As corridas de rua cresceram de maneira exponencial nos últimos anos!!
As corridas de rua cresceram de maneira exponencial nos últimos anos!!

Por que corredores se lesionam? Os mecanismos por trás das principais lesões

Índice

Antes de detalhar cada quadro, é importante compreender que praticamente todas as lesões da corrida têm uma origem em comum: a sobrecarga. Diferentemente de traumas agudos (uma queda, por exemplo), as lesões mais típicas do corredor são de natureza chamada overuse, ou seja, o resultado de microtraumas repetidos que excedem a capacidade biológica de recuperação do tecido.

Cada vez que o pé toca o solo durante uma corrida, o corpo absorve um impacto equivalente a 2,5 a 3 vezes o peso corporal. Em uma corrida de 5 km, esse ciclo se repete cerca de 4.000 vezes para cada perna.
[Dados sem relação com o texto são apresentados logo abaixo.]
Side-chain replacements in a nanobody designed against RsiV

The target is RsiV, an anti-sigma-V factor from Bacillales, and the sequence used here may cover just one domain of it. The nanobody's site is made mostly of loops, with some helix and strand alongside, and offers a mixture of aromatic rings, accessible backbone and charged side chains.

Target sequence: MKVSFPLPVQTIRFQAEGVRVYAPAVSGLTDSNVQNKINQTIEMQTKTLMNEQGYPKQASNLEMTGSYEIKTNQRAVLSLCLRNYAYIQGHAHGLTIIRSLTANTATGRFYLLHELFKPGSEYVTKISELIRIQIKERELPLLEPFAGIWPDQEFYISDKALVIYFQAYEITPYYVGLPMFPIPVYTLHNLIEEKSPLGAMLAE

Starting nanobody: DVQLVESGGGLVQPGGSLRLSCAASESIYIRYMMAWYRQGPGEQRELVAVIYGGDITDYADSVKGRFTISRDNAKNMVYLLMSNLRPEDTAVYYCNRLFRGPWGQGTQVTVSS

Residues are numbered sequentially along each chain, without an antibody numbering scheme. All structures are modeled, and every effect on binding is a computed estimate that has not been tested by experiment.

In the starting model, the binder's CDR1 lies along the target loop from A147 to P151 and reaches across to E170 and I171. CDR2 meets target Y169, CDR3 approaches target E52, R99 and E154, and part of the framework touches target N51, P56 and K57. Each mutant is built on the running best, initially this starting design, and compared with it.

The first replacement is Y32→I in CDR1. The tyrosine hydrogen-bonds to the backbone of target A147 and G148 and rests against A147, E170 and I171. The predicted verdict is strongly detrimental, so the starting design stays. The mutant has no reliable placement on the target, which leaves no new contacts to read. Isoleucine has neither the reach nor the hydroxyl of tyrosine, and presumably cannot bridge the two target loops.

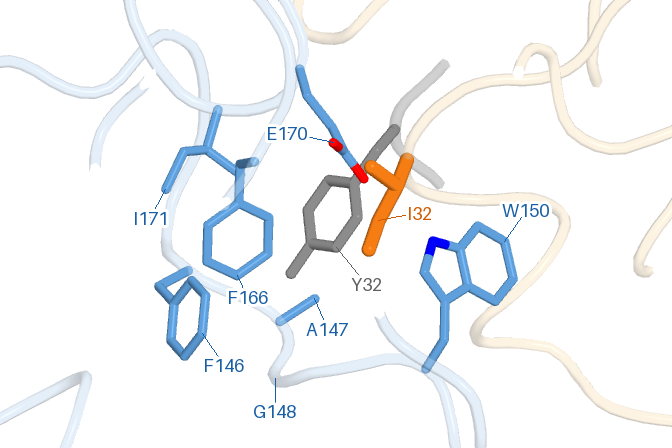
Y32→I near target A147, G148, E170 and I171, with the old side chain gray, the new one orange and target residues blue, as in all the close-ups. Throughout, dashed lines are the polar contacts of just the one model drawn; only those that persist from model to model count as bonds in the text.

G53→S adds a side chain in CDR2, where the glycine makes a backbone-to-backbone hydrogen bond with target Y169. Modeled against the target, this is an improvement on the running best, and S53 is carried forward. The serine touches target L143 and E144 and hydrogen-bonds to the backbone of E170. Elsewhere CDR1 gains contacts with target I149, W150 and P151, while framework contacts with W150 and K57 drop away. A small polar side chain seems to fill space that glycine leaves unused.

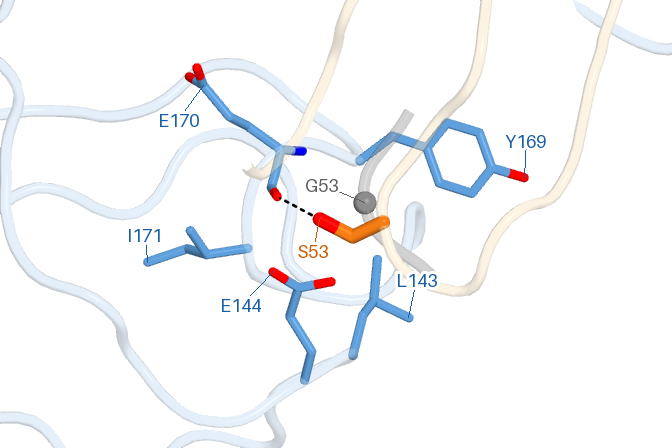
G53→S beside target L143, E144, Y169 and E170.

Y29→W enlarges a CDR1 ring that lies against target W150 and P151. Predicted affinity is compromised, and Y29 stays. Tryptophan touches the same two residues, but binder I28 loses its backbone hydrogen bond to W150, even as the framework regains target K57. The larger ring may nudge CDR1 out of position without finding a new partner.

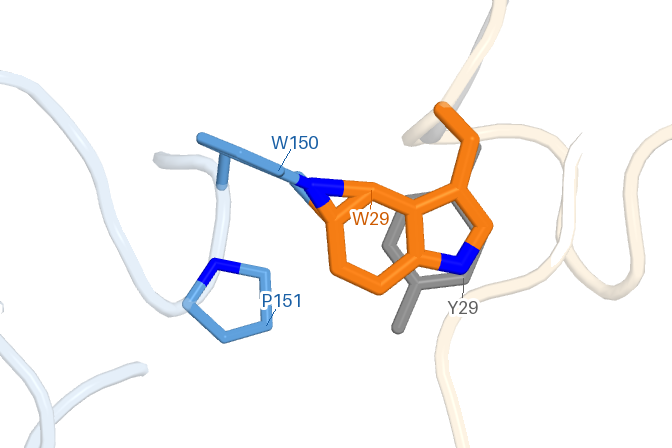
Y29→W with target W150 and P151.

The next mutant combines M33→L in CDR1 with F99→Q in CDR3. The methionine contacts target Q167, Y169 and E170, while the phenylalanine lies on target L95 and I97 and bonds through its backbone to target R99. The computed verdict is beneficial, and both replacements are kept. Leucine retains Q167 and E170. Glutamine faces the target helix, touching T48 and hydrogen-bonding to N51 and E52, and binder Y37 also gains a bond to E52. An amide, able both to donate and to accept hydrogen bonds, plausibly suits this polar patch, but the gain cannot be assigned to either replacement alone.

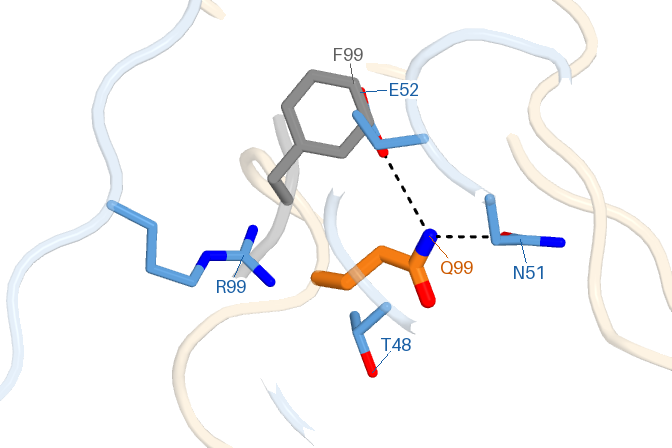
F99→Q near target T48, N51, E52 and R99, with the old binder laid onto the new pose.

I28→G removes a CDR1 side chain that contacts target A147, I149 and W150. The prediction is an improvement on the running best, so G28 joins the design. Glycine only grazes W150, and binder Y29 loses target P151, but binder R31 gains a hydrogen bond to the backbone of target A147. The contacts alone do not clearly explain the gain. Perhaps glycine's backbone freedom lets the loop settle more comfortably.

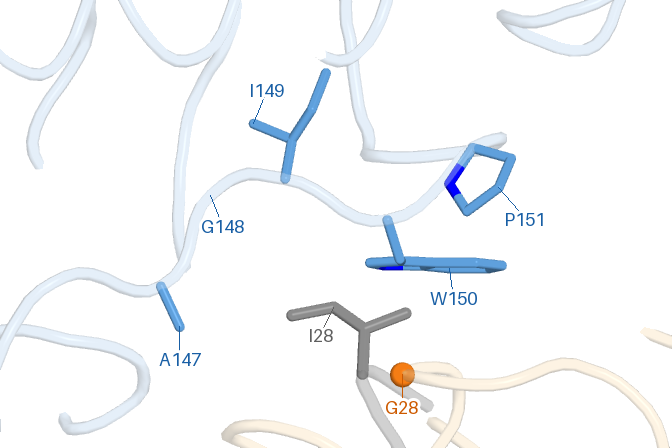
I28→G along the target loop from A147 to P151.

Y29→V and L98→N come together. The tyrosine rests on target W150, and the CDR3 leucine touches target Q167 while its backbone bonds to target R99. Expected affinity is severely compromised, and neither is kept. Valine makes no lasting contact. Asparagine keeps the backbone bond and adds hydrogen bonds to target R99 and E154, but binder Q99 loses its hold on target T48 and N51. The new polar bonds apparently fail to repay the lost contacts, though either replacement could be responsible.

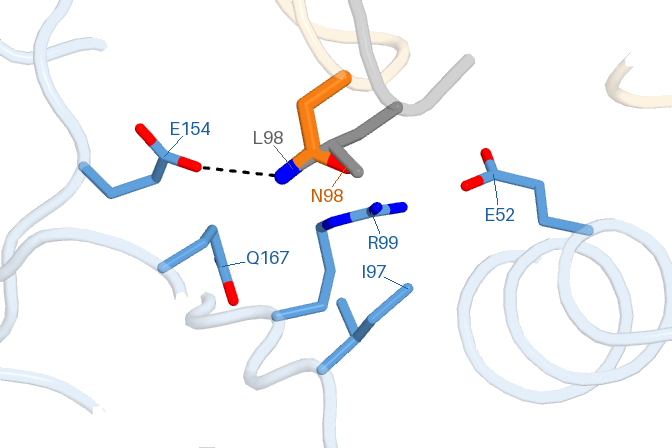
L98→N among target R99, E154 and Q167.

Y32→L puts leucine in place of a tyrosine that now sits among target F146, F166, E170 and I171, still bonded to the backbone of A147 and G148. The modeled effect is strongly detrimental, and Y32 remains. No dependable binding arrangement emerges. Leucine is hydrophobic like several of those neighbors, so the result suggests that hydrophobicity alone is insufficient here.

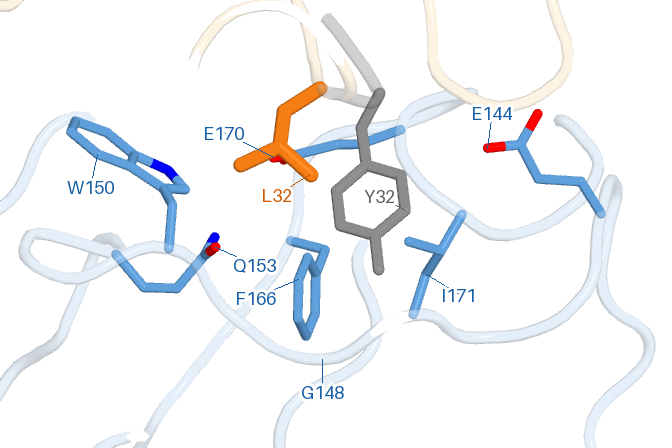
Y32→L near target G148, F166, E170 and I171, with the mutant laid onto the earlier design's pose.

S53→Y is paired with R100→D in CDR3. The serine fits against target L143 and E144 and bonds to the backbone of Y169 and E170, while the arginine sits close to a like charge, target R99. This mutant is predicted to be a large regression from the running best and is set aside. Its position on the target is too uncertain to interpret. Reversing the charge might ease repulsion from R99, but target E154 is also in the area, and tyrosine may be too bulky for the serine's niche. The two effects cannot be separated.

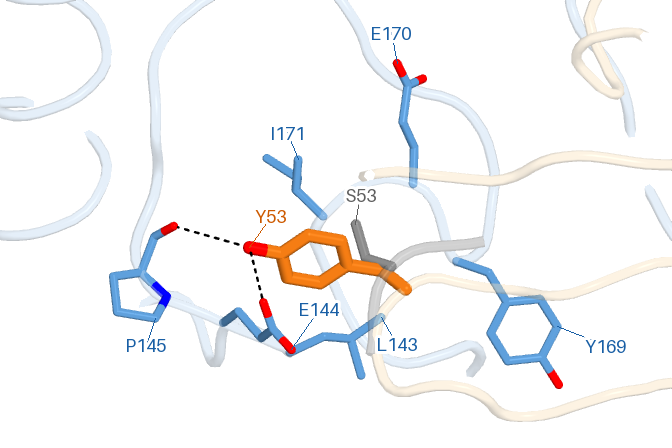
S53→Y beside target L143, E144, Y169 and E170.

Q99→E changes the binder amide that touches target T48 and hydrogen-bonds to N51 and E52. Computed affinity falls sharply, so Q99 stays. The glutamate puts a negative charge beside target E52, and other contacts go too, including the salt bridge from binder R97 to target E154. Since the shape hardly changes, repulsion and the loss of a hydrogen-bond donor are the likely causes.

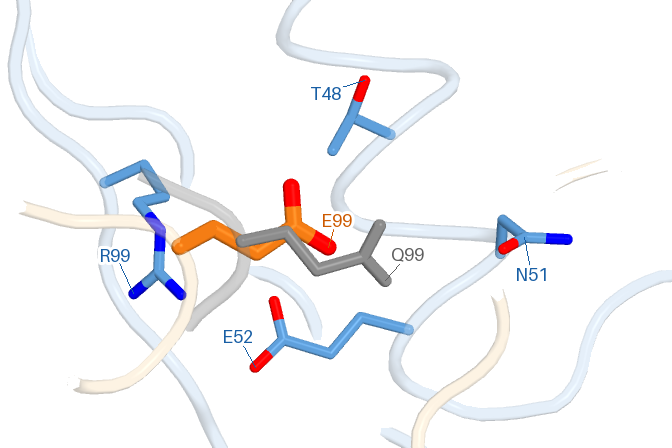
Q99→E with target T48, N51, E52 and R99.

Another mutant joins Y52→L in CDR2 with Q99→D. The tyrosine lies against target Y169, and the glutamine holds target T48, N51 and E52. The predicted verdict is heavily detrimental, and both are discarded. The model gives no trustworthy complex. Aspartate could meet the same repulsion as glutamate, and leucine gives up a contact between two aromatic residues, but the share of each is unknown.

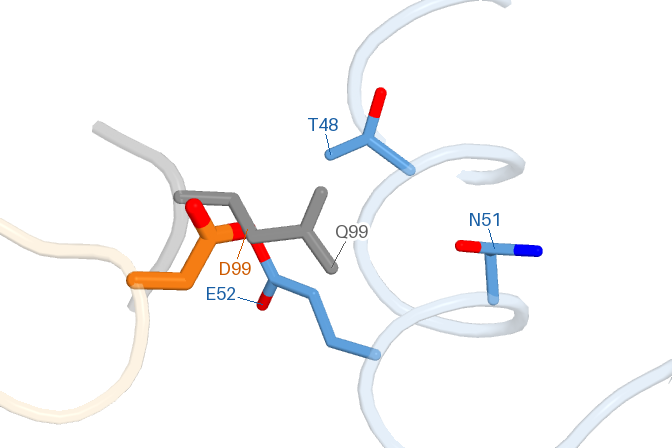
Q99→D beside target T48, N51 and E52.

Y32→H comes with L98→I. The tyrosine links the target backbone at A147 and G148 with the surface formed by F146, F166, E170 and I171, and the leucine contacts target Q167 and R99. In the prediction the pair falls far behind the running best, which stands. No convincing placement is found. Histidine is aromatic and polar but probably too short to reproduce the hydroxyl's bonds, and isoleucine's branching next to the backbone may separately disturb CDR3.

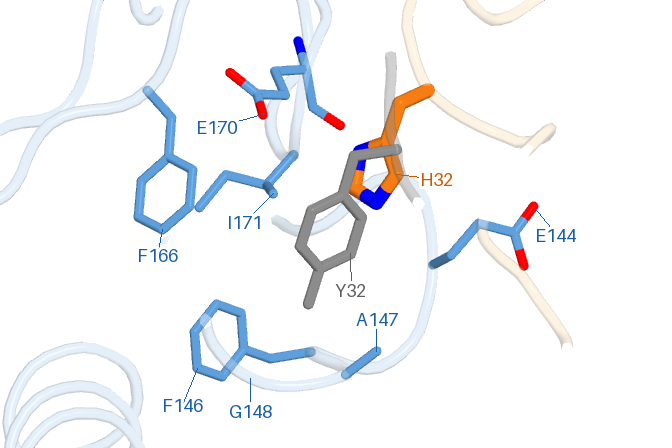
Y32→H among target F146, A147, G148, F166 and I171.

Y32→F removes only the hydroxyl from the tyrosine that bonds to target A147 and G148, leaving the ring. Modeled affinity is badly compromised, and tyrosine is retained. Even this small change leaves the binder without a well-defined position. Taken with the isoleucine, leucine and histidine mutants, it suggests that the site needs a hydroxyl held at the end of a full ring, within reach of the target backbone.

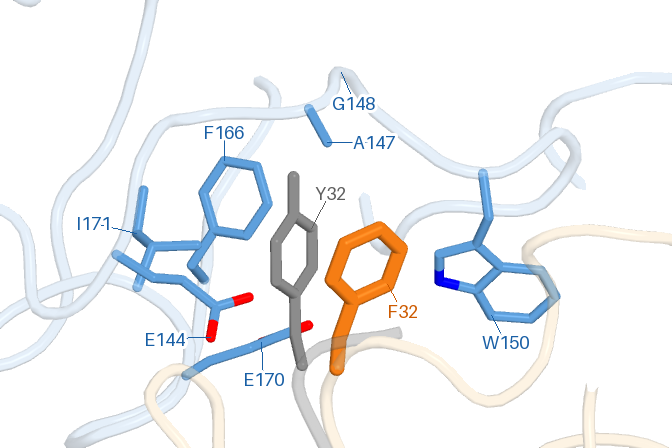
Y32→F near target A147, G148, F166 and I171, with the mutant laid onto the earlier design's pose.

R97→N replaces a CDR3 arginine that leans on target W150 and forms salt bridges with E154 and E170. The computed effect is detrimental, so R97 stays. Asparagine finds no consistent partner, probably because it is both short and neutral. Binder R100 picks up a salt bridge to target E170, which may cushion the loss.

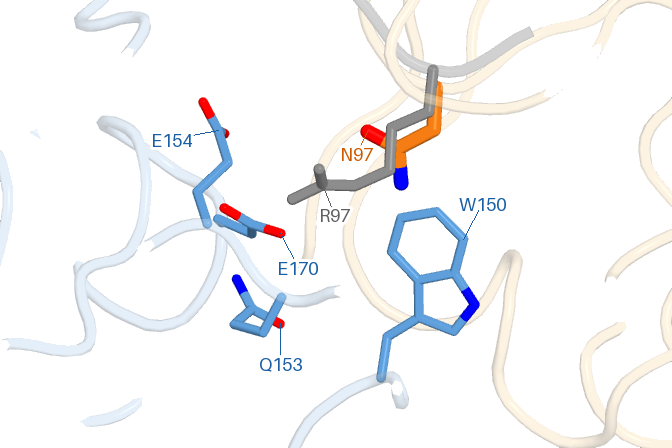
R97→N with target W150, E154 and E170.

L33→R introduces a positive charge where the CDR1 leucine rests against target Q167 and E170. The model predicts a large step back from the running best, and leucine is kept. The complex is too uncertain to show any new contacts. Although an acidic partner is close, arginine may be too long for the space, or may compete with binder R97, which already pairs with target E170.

Quando o volume de treino, a intensidade ou a superfície modificam de forma abrupta, sem o tempo necessário para adaptação tecidual, as estruturas musculoesqueléticas começam a falhar.
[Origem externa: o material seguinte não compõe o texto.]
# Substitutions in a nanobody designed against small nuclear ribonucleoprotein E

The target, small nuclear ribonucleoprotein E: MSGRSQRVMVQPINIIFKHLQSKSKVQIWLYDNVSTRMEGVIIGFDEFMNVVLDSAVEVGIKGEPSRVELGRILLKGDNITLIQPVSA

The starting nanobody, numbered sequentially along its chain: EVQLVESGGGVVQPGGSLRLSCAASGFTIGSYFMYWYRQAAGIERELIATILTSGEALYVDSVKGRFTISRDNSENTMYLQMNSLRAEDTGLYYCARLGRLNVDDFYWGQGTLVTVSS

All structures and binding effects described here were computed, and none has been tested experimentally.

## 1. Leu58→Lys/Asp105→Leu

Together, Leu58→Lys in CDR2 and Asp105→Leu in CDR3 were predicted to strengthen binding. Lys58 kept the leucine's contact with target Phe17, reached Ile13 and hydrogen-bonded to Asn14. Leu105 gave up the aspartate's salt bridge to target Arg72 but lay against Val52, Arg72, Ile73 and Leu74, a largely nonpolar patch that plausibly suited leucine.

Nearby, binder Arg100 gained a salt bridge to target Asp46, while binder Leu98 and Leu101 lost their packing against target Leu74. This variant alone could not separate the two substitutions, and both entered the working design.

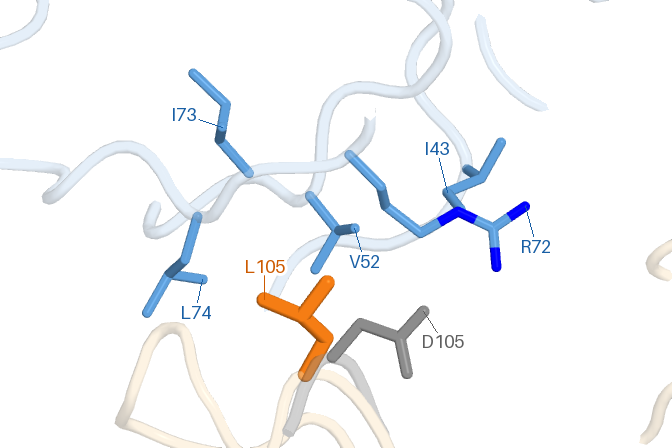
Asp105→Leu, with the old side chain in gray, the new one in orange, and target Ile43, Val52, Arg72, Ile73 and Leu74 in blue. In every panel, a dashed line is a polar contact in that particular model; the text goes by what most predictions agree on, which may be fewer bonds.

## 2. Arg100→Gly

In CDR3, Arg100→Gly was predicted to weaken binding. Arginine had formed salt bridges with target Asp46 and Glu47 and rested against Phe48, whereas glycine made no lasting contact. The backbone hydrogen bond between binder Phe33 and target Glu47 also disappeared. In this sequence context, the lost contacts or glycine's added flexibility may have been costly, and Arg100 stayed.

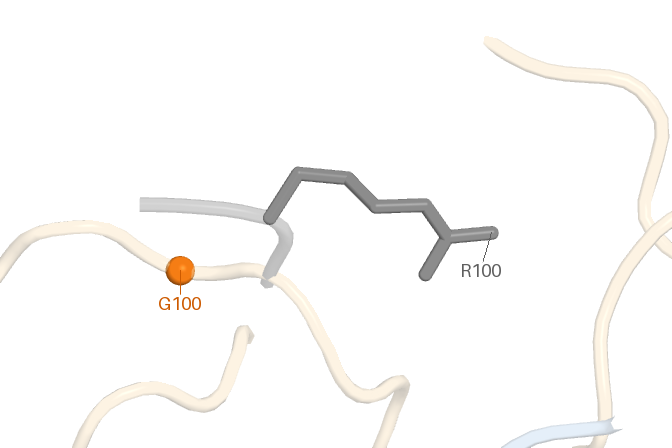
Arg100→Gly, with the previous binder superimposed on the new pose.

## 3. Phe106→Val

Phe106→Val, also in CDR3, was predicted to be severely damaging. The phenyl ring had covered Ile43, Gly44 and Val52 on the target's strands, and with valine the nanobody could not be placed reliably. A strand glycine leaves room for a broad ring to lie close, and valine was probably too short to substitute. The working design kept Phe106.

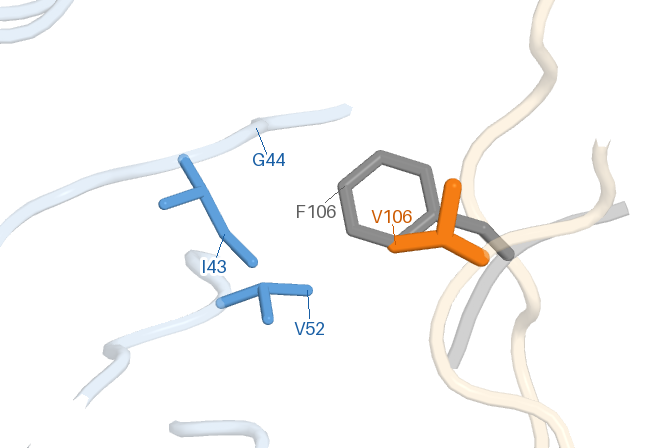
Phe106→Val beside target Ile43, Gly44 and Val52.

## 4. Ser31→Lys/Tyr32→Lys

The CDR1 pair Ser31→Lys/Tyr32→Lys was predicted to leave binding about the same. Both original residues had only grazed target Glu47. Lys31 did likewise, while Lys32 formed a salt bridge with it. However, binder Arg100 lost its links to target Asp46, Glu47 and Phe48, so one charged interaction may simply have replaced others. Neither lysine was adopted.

Você Sabia? Dentro da minha prática de treino e no consultório, percebo cada vez mais que, a desobediência as planilhas de treinamento ou a falta delas é uma das principais causas de um treinamento sem critério e que leva a sobrecarga e lesões?

Os principais fatores de risco para lesão na corrida:

  • Aumento abrupto de volume ou intensidade (regra dos 10% violada)

Esse é sem dúvida um dos melhores artigos relacionados ao tema que já tive oportunidade de ler e por em prática, tanto nos meus treinamentos quanto nos treinamentos dos meus pacientes.

Muito comum que ao se empolgar durante a evolução nas corridas, o atleta queira aumentar o seu desempenho, seja através do volume ou intensidade dos treinamentos… eis o maior dos vilões.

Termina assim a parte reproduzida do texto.